### EXERCISE DESCRIPTION
Gather from the material every line that contains the string "Researcher".

### INFORMATION SUPPLIED
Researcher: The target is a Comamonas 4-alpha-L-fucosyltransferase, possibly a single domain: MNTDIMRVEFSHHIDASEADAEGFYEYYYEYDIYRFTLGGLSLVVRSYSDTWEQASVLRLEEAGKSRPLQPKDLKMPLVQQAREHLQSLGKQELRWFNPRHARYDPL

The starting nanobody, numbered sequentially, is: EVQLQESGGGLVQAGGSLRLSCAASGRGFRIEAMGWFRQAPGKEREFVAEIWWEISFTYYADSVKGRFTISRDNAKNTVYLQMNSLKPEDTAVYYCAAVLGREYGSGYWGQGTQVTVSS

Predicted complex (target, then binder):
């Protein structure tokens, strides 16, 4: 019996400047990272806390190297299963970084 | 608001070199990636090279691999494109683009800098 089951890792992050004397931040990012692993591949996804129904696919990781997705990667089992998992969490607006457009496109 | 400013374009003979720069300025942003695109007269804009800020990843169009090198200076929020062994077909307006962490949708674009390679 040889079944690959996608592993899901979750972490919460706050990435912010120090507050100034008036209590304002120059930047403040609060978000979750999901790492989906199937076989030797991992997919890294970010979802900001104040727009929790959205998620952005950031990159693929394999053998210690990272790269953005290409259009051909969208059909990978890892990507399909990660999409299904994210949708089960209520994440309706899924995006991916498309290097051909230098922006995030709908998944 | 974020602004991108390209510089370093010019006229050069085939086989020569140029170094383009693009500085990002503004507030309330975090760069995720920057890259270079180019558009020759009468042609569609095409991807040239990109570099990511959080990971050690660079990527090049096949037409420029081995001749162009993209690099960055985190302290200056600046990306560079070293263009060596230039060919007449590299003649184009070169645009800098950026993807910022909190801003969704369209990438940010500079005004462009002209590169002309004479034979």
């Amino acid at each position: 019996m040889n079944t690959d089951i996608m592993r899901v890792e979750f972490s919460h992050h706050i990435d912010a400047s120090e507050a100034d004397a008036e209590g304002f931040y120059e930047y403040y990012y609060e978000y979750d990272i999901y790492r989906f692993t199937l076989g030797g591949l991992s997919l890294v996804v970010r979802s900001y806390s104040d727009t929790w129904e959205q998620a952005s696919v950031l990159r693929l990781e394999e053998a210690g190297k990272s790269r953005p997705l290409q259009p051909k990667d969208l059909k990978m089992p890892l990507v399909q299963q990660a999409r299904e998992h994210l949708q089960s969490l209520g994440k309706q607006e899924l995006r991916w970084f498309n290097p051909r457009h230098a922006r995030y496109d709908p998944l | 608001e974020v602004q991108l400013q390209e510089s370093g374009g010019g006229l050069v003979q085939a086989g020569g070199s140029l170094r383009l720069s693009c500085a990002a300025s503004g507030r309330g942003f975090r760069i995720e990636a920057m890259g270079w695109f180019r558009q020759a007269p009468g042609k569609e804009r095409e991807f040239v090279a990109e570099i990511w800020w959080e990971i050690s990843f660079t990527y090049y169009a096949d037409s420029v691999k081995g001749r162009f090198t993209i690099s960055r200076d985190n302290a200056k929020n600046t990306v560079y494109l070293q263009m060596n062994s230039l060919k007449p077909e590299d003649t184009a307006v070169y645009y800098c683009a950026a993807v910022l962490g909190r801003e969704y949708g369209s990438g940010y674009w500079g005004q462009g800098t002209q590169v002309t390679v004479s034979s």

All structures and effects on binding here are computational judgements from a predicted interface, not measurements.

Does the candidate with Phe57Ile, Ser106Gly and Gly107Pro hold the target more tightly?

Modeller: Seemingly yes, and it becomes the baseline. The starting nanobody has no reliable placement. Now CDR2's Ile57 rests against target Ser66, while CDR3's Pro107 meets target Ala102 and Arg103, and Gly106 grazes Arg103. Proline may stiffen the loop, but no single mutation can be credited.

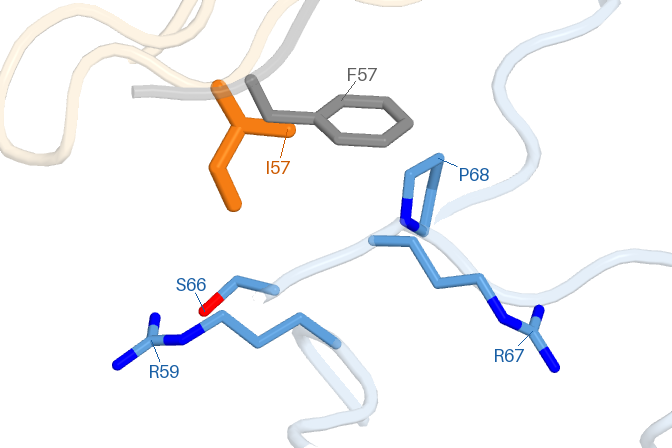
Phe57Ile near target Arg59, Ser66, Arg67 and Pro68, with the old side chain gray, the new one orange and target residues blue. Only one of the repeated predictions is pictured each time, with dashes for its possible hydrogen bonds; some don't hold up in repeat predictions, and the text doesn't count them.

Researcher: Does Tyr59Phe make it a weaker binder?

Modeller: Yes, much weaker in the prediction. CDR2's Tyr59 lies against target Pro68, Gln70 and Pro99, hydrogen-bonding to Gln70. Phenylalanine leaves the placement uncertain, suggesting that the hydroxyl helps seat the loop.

### TASK OUTPUT
Researcher: The target is a Comamonas 4-alpha-L-fucosyltransferase, possibly a single domain: MNTDIMRVEFSHHIDASEADAEGFYEYYYEYDIYRFTLGGLSLVVRSYSDTWEQASVLRLEEAGKSRPLQPKDLKMPLVQQAREHLQSLGKQELRWFNPRHARYDPL
Researcher: Does Tyr59Phe make it a weaker binder?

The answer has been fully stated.